HAIN
HOBOKEN, N.J- Hain Celestial Group (Nasdaq: HAIN), a leading global health and wellness company whose purpose is to inspire healthier living through better-for-you brands, today reported financial results for its fiscal first quarter ended September 30, 2024.
'Our performance in the first quarter built upon the momentum from our foundational year by further streamlining our portfolio and operational footprint, enabling us to deliver gross margin expansion,' said Wendy Davidson, Hain Celestial President and CEO. 'The capabilities we have put in place along with efficiencies stemming from our global operating model have positioned us well for growth in the back half of FY25, as expected. Accelerating growth in the back half will be driven by the promotion timing shift in snacks, the full recovery of our infant formula supply, distribution gains and brand building. Growth will be underpinned by targeted marketing investments in several key brands and by our focus on commercial execution and channel expansion to improve availability and awareness. We will continue to leverage revenue growth management, working capital optimization, and productivity to generate fuel to invest in the business and create long-term shareholder value.'
FINANCIAL HIGHLIGHTS*
Summary of Fiscal First Quarter Results Compared to the Prior Year Period
Net sales were $395 million, down 7% year-over-year.
Organic net sales, defined as net sales adjusted to exclude the impact of foreign exchange, acquisitions, divestitures, discontinued brands and exited product categories, decreased 5% compared to the prior year period.
The decrease in organic net sales was comprised of a 4-point decrease in volume/mix and a 1-point decrease in price.
Gross profit margin was 20.7%, a 90-basis point increase from the prior year period.
Adjusted gross profit margin was 20.8%, a 20-basis point increase from the prior year period.
Net loss was $20 million compared to net loss of $10 million in the prior year period.
Adjusted net loss was $4 million, flat compared to the prior year period.
Net loss margin was (5.0%), as compared to net loss margin of (2.4%) in the prior year period.
Adjusted net loss margin was (1.0%), as compared to adjusted net loss margin of (0.8%) in the prior year period.

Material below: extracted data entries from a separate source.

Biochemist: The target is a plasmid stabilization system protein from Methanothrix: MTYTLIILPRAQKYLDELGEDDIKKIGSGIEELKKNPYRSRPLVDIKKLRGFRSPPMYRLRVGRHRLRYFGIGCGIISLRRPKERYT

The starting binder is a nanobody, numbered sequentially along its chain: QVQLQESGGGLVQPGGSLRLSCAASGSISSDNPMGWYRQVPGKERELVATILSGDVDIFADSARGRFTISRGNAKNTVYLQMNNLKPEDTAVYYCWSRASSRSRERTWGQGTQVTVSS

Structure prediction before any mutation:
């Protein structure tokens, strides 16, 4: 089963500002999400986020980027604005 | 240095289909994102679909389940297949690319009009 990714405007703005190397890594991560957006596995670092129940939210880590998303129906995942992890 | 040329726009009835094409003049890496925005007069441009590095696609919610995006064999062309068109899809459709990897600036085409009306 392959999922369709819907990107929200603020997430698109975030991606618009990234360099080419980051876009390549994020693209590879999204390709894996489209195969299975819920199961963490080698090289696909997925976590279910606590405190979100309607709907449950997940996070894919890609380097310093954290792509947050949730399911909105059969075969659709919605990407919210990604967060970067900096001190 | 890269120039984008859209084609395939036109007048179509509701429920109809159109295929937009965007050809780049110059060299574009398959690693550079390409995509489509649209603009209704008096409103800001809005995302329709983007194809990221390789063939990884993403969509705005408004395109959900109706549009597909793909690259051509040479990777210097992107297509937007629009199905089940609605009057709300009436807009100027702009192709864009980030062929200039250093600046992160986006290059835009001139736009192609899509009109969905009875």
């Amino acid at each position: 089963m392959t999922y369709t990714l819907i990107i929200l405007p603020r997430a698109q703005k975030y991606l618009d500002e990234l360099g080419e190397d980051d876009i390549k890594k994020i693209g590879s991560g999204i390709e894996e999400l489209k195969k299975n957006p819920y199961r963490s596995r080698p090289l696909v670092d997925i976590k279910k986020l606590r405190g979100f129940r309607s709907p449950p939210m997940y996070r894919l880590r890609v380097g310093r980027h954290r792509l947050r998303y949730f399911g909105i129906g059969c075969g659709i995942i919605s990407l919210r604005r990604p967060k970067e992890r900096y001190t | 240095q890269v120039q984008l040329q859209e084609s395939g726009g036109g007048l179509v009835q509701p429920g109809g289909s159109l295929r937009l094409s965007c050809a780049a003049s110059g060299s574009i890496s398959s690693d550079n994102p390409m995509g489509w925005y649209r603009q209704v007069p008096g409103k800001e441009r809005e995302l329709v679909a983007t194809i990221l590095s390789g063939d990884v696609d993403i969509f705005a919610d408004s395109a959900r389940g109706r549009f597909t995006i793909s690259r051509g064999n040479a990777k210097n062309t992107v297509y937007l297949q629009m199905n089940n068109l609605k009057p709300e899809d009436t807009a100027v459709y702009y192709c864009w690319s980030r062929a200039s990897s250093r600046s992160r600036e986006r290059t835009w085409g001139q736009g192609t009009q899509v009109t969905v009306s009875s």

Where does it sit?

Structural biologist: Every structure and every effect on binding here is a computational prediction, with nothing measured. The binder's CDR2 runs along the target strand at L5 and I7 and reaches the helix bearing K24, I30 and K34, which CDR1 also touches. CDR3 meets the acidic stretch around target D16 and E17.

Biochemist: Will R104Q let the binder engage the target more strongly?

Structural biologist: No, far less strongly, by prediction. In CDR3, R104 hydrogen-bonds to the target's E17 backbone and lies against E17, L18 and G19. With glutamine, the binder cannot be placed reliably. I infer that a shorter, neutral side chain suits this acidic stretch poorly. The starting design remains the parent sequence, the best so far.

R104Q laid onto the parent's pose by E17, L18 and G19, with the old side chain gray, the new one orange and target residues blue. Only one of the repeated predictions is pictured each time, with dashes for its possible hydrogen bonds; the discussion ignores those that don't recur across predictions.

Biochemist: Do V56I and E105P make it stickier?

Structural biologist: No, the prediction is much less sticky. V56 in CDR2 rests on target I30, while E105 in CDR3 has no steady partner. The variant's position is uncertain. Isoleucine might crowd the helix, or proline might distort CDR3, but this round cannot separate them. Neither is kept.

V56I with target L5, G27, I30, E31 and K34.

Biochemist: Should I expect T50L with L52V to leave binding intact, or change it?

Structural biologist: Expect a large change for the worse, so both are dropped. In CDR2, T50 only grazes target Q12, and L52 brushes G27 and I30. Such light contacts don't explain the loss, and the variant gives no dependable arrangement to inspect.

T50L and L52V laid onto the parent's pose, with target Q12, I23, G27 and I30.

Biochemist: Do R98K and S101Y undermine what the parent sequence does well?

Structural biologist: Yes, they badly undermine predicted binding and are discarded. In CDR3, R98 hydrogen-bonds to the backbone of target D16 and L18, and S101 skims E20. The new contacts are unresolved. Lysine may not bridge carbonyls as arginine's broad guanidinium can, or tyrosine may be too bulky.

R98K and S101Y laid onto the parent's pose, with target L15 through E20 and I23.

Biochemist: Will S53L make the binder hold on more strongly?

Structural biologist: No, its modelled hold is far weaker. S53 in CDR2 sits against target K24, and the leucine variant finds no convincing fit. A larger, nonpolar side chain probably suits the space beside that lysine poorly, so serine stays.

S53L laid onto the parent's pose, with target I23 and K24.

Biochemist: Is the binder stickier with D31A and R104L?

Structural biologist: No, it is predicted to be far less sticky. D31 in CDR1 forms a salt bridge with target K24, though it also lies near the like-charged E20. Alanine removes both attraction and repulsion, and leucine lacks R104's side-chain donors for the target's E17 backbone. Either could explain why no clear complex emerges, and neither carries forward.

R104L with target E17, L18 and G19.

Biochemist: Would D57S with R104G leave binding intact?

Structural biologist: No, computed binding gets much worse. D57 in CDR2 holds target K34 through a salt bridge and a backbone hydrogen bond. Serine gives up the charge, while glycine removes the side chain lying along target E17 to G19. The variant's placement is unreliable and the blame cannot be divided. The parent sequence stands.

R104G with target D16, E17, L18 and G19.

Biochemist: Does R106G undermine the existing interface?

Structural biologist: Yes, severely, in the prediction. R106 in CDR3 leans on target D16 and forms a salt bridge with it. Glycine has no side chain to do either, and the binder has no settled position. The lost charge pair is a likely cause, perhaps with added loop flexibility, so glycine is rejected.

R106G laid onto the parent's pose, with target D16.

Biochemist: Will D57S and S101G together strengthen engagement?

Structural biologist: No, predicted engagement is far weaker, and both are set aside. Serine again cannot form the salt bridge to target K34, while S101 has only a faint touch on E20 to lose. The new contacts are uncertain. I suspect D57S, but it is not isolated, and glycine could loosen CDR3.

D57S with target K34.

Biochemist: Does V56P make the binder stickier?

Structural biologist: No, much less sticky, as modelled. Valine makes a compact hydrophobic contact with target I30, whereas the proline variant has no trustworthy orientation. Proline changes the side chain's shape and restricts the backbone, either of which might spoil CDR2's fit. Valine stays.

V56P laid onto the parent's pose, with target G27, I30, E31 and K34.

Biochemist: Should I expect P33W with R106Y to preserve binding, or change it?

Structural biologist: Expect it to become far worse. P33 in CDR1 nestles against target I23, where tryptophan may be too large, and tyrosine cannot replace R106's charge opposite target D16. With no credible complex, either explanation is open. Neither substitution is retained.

Adjusted EBITDA was $22 million compared to $24 million in the prior year period; Adjusted EBITDA margin was 5.7%, in line with the prior year period.
Loss per diluted share was $0.22 compared to $0.12 in the prior year period.

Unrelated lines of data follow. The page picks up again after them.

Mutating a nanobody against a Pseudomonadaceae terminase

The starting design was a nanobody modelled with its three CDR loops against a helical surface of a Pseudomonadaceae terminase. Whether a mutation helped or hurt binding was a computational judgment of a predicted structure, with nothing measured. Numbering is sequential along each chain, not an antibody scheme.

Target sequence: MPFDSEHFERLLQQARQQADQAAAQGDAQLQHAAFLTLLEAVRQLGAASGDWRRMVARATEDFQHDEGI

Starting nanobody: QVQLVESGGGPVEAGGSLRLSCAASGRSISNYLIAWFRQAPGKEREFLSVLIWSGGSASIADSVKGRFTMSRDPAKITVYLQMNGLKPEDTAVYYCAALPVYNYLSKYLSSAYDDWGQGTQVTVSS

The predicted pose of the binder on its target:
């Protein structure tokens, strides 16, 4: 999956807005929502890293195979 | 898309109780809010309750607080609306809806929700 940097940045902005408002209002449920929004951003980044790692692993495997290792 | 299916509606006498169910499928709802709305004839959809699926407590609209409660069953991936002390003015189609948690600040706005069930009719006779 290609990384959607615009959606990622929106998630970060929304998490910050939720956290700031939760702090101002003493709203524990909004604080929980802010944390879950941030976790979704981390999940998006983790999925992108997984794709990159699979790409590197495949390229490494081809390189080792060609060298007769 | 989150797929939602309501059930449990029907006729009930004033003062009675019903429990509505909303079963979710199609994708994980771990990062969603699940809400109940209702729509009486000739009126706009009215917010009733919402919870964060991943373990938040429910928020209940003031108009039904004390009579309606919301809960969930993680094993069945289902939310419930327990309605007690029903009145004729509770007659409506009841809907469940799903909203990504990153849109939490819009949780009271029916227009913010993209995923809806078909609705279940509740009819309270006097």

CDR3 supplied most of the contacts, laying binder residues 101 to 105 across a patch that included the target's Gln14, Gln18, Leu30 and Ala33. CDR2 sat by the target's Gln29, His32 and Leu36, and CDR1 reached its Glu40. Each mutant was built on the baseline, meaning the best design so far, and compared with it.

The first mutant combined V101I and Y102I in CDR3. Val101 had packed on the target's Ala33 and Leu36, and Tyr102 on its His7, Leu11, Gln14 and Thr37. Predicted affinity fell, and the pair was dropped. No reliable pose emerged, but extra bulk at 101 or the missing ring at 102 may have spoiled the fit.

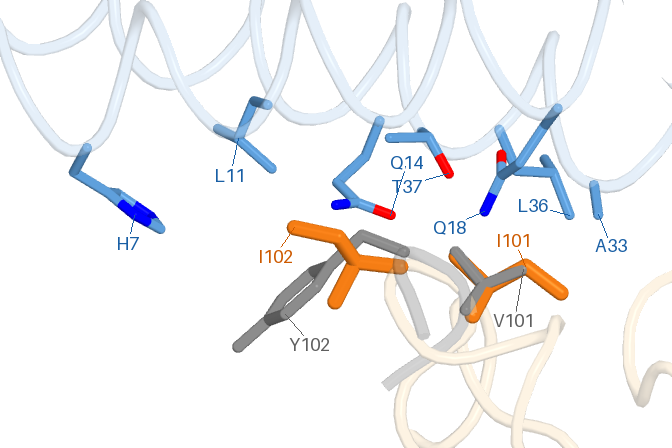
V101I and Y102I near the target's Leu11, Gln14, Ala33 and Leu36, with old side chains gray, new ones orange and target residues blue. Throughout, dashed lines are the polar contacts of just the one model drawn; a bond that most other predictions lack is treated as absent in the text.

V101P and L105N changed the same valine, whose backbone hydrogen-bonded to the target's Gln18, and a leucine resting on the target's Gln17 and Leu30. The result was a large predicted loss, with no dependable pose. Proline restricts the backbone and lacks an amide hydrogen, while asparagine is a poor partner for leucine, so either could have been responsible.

Adjusted loss per share was $0.04 compared to $0.04 in the prior year period.
Cash Flow and Balance Sheet Highlights
Net cash used in operating activities in the fiscal first quarter was ($11) million compared to net cash provided by operating activities of $14 million in the prior year period.

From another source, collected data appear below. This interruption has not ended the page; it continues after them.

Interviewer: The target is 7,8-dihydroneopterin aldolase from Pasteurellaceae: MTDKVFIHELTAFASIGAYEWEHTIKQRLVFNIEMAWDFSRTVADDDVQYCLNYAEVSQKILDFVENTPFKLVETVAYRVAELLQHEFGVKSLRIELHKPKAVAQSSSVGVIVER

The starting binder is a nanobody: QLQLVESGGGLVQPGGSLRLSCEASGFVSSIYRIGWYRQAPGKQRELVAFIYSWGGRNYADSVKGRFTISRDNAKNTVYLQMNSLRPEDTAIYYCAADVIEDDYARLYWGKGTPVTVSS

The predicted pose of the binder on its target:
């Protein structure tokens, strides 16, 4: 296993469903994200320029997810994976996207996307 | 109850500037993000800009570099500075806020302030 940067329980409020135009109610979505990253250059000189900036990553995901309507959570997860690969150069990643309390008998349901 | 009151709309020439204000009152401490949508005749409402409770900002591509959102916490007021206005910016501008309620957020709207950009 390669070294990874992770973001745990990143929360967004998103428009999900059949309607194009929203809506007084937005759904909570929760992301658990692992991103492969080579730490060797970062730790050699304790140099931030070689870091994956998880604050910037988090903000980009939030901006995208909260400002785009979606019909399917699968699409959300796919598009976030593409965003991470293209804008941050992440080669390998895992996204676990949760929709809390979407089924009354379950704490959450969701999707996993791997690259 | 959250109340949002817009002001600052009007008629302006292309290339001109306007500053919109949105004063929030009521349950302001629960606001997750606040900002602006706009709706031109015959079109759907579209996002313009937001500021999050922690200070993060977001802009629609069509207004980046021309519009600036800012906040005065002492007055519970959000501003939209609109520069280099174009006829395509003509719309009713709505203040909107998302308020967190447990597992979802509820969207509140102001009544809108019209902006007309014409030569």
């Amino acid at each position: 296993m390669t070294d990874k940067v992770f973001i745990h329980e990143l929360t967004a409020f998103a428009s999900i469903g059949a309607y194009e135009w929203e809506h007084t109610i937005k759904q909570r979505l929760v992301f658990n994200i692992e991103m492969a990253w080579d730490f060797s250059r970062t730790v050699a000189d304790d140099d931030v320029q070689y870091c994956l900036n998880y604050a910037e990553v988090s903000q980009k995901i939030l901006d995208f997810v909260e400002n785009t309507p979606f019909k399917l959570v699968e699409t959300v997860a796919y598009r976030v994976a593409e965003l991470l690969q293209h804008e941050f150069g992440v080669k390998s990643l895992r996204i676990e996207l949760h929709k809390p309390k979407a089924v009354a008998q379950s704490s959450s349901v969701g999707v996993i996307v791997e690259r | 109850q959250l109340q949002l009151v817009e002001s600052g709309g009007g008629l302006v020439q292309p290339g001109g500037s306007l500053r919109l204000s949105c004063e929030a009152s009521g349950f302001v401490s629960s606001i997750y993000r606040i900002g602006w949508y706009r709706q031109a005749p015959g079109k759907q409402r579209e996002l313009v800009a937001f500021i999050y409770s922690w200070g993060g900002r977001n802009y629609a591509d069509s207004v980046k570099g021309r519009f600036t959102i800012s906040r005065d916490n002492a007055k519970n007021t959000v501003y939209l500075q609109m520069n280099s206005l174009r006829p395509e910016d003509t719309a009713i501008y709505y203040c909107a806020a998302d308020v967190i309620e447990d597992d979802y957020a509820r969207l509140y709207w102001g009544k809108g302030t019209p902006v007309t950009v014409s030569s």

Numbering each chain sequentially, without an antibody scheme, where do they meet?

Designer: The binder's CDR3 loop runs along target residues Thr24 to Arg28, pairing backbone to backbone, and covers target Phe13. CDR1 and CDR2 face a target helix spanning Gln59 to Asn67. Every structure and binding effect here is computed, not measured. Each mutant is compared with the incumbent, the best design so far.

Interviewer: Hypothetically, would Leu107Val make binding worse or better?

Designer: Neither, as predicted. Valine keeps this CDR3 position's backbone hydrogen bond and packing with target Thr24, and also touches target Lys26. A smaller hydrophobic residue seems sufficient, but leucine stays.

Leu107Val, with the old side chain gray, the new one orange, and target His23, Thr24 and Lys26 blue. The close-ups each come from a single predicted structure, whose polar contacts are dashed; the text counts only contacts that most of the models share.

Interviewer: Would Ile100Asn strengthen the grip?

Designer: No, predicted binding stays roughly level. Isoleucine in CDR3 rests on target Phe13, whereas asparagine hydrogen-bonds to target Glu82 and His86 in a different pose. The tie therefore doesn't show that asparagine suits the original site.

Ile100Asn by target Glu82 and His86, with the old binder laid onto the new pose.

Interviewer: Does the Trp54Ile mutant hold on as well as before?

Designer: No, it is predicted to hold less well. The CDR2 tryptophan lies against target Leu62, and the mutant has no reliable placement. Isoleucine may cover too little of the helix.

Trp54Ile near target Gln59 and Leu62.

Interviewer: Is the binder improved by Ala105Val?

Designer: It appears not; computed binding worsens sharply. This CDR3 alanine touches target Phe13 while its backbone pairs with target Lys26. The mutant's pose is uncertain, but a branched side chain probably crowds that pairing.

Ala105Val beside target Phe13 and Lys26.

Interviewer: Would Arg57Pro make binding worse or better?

Free cash flow was negative ($17) million in the fiscal first quarter compared to free cash flow of $7 million in the prior year period.
Total debt at the end of the fiscal first quarter was $740 million down from $744 million at the beginning of the fiscal year.
Net debt at the end of the fiscal first quarter was $684 million compared to $690 million at the beginning of the fiscal year.
The company ended the first quarter with a net secured leverage ratio of 3.9x as calculated under our amended credit agreement.